On a donc le sentiment que les alchimistes cherchent à entraver le développement trop linéaire de la phrase, le détournant continûment pour empêcher le sens de circuler trop librement, pour l’obliger à se creuser lui-même un parcours neuf en s’infiltrant en deçà ou au-delà des voies balisées par la logique ordinaire. De ces distorsions contorsions avoisinant parfois le maniérisme naît le style baroque alchimique.
« Il est vrai que lorsqu’on les entend discourir sur la matière prochaine, sur la préparation et sur les degrés du feu, ce ne sont que demi-mots, que des termes tronçonnés, et comme s’ils craignaient d’en dire trop, ou de s’exprimer trop clairement, ces rusés docteurs se mordent la langue à toutes les syllabes pour nous faire croire qu’un Sage n’irait pas plus loin » (W. Salmon : Dictionnaire philosophique)
Aussi serait-il trop simple de supposer qu’il y a toujours secret là où l’attention est attirée par quelque « nœud » langagier inextricable.
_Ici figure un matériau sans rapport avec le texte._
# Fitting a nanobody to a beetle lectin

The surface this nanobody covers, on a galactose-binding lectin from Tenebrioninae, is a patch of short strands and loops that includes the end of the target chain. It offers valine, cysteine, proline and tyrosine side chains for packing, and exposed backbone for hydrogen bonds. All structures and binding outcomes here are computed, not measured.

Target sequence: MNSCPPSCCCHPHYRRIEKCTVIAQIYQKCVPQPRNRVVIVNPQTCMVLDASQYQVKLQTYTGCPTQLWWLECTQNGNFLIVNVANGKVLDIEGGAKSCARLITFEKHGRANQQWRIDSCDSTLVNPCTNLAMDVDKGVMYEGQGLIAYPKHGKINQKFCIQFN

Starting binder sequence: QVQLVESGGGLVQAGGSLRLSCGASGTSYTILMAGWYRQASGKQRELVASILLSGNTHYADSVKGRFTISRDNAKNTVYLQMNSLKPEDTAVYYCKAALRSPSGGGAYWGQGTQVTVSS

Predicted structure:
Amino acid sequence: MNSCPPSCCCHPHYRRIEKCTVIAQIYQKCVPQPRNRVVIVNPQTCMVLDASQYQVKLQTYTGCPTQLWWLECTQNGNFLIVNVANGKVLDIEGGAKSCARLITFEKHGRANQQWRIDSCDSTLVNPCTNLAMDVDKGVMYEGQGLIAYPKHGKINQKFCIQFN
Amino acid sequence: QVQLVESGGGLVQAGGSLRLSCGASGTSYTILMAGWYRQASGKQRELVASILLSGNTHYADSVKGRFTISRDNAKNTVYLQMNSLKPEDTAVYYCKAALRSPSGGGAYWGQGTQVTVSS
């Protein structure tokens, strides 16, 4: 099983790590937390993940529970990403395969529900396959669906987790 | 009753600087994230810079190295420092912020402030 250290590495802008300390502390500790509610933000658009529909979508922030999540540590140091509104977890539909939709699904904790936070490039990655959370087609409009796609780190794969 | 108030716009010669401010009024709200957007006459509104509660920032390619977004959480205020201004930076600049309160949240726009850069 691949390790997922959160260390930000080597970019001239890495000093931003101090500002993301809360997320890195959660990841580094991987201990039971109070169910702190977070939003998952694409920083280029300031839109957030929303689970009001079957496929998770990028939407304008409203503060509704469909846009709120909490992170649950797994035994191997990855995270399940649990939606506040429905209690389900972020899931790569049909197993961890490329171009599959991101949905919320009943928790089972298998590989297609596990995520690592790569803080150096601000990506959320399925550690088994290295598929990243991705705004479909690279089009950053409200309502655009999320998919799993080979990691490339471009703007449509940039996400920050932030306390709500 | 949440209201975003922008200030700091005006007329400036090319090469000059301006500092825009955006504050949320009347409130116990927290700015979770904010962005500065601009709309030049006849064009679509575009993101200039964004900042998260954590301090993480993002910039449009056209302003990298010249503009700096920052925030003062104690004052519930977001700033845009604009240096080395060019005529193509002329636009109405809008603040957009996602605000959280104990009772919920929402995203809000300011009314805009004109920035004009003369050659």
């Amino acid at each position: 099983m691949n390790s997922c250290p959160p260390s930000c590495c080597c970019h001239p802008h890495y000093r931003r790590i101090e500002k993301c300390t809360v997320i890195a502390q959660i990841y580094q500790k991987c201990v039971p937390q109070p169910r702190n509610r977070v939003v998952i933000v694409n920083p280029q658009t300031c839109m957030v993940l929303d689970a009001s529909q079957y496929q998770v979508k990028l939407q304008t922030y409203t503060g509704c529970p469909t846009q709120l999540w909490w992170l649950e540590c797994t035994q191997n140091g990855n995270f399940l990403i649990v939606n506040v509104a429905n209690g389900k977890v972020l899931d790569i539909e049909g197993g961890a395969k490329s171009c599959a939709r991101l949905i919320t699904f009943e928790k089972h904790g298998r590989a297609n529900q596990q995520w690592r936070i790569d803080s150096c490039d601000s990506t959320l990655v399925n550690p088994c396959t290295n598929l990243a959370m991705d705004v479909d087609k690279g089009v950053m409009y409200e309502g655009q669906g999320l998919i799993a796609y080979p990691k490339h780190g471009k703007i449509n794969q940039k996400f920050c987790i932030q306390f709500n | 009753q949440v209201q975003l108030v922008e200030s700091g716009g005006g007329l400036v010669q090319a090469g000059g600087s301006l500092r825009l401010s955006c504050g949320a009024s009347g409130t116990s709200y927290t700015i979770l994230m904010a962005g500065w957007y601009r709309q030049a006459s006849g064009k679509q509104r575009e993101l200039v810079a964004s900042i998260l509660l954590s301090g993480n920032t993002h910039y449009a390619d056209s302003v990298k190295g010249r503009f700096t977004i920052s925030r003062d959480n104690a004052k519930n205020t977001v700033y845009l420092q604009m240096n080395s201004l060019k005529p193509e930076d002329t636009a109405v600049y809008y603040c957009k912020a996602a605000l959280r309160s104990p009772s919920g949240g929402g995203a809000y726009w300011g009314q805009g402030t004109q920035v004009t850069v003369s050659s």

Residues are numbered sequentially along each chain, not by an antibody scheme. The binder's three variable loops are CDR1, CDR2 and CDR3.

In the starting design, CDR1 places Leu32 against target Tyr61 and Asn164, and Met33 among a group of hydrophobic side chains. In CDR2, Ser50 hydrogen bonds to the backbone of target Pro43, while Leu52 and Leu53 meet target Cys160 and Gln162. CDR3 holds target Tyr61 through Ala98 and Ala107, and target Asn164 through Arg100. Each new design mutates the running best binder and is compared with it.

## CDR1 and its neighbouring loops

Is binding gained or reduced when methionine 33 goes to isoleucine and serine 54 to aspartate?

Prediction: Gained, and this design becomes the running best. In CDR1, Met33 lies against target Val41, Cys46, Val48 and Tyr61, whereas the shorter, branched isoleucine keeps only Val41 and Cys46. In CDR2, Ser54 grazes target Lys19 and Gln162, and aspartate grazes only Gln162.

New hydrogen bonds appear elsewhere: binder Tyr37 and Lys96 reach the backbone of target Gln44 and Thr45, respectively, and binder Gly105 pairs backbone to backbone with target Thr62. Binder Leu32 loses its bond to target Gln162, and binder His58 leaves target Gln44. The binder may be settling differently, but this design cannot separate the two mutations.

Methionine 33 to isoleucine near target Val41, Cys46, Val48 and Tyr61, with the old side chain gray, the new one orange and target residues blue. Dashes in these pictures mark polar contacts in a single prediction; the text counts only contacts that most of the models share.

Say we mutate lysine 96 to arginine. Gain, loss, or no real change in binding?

Huginus A. Barma, un alchimiste, remarque que certains auteurs « peuvent avoir caché la vérité tantôt dans des tournures singulières et recherchées, tantôt sous des expressions figurées, et d’autres fois dans la simplicité même de leurs paroles. » Geber note : « Lorsqu’il paraît qu’ils s’éloignent du sujet qu’ils traitent, c’est alors qu’ils en parlent le plus ouvertement. »
Aussi devient-il moins étonnant d’entendre les alchimistes proclamer simultanément la totale opacité de ce qu’ils disent et la transparence de ce qu’ils taisent. « La vérité est cachée sous ces voiles, et jamais les Philosophes n’écrivent plus trompeusement que lorsqu’ils semblent écrire plus ouvertement, ni plus véritablement que lorsqu’ils cachent ce qu’ils veulent dire sous des termes obscurs. » Et rien n’arrête cette zigzagante dialectique du clair-obscur : « Si les discours allégoriques sont en eux-mêmes difficiles à saisir, et causes d’erreurs nombreuses, ils le deviennent particulièrement là où les mêmes termes sont appliqués à des réalités diverses et des termes différents aux mêmes réalités. »
De ce permanent jeu de quinconces, qui ne se lasserait, si l’usage déformé de la langue ne conduisait à restituer son sens à l’ancienne pratique philosophale : de détournements en détournements, de faux-fuyants en brusques tournants, d’étagements en trompe-l’œil, cherche à s’imposer le filigrane d’une figure qui n’est autre que celle de l’Œuvre.